(Supplied information begins)

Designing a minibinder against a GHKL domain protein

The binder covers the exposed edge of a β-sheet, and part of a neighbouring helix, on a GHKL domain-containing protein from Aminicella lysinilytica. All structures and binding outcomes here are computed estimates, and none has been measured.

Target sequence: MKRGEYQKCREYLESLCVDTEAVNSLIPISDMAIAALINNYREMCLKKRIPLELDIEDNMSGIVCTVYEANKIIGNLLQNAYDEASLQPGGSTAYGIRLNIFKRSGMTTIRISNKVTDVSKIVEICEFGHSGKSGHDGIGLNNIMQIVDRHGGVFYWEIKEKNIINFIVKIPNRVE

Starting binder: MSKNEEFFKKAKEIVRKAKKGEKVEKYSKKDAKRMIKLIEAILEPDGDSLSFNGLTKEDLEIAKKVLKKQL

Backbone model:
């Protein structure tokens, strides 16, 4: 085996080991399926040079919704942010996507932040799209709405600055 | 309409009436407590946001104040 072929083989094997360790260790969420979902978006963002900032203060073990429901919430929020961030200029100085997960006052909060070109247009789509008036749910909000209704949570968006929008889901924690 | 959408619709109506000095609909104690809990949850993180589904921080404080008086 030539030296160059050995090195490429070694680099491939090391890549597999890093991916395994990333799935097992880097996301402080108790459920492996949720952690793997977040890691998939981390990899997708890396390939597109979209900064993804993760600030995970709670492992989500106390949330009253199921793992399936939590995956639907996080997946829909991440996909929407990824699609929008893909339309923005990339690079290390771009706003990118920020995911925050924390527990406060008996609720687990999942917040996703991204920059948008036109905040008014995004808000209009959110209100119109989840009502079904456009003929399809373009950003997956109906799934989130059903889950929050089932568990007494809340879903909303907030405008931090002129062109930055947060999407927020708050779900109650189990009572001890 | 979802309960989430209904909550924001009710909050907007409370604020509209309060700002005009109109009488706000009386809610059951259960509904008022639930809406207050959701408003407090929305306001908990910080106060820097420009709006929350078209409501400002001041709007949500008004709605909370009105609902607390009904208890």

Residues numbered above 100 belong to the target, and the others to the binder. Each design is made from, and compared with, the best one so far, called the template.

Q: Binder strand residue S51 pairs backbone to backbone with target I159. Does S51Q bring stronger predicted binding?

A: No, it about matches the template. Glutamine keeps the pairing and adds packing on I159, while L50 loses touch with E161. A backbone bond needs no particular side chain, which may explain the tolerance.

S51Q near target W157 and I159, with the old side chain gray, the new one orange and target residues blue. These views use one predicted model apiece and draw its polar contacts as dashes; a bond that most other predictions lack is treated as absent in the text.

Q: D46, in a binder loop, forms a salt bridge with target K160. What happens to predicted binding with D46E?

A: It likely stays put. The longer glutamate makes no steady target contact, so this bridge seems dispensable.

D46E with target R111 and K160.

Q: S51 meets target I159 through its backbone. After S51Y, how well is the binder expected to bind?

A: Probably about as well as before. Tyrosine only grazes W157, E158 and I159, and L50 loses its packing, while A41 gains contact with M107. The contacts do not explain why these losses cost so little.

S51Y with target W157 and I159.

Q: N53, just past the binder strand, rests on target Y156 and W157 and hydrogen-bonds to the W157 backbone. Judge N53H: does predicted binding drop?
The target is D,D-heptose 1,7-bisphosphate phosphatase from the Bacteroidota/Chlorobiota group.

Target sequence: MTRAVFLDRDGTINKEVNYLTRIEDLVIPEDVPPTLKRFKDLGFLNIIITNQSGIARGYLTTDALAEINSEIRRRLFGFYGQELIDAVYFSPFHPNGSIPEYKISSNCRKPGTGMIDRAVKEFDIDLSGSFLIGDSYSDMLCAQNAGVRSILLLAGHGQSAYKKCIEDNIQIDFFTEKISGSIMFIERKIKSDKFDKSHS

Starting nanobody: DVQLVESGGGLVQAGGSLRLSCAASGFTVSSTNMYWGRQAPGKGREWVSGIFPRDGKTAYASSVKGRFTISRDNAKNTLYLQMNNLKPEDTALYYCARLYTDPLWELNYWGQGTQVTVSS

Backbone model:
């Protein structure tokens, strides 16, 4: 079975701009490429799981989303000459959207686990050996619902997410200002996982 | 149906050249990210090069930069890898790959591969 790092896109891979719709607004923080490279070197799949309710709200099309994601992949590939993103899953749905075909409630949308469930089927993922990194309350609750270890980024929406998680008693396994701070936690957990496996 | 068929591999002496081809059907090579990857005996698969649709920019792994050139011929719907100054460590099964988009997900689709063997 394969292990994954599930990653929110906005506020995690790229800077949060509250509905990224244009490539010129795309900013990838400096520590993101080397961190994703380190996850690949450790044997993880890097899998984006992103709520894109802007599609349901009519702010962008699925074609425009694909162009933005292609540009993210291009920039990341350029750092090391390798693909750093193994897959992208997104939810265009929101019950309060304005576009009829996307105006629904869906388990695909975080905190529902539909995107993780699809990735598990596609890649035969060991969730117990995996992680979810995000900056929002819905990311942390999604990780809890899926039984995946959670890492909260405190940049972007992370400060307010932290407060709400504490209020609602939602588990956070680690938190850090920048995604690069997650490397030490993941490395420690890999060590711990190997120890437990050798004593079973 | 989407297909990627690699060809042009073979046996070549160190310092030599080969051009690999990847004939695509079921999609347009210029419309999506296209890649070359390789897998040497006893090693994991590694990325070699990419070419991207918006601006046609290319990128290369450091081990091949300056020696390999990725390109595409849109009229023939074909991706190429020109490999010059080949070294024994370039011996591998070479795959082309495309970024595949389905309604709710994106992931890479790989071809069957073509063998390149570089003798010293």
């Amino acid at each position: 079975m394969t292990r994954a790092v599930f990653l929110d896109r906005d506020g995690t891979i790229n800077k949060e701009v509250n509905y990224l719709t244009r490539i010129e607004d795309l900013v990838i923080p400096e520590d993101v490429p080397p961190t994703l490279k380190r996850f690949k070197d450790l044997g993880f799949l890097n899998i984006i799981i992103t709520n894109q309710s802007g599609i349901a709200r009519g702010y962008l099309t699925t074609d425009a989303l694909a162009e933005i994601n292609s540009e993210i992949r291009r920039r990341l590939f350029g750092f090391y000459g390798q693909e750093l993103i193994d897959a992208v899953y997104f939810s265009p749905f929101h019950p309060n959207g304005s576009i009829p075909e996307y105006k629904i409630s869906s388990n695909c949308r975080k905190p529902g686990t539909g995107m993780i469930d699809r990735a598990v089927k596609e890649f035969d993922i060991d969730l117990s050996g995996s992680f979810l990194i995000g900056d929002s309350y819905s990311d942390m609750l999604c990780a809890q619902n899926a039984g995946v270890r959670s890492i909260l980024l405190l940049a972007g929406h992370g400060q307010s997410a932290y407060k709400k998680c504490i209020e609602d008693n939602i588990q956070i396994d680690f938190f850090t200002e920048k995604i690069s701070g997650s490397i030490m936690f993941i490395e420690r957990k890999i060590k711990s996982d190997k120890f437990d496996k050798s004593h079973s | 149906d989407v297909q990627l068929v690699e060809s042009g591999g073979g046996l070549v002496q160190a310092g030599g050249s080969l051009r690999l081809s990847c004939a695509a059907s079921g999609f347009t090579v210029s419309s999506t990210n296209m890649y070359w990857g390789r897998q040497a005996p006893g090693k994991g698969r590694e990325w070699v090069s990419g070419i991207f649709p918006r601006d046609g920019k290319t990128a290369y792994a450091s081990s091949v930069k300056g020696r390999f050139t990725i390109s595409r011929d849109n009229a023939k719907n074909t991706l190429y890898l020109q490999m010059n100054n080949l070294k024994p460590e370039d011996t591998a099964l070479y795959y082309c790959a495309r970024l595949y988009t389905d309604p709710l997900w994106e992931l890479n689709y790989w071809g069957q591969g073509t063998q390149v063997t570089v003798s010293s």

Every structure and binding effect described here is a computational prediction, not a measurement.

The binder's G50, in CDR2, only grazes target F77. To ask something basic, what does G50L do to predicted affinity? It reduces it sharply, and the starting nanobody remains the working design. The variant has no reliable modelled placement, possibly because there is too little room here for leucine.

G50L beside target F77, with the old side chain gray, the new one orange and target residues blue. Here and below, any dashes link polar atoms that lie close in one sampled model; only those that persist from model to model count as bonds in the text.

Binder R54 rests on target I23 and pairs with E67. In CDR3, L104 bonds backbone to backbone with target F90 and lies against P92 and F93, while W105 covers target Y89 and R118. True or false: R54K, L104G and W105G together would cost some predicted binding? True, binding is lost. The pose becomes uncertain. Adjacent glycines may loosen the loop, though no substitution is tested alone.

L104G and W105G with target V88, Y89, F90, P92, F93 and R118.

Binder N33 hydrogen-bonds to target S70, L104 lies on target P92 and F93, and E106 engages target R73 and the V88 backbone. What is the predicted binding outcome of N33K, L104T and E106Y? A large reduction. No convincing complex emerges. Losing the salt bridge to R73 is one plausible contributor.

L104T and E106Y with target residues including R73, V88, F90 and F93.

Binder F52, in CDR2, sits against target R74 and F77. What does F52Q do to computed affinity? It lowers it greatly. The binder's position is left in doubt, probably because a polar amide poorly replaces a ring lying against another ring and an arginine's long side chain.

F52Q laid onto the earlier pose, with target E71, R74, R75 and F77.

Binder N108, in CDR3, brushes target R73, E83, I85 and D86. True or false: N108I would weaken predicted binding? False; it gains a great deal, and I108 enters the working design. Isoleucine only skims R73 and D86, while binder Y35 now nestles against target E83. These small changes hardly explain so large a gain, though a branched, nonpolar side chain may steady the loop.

(Supplied information ends)

Work instructions: Which lines above contain the word "strand"? Copy all of them.

Your response:
Q: Binder strand residue S51 pairs backbone to backbone with target I159. Does S51Q bring stronger predicted binding?
Q: N53, just past the binder strand, rests on target Y156 and W157 and hydrogen-bonds to the W157 backbone. Judge N53H: does predicted binding drop?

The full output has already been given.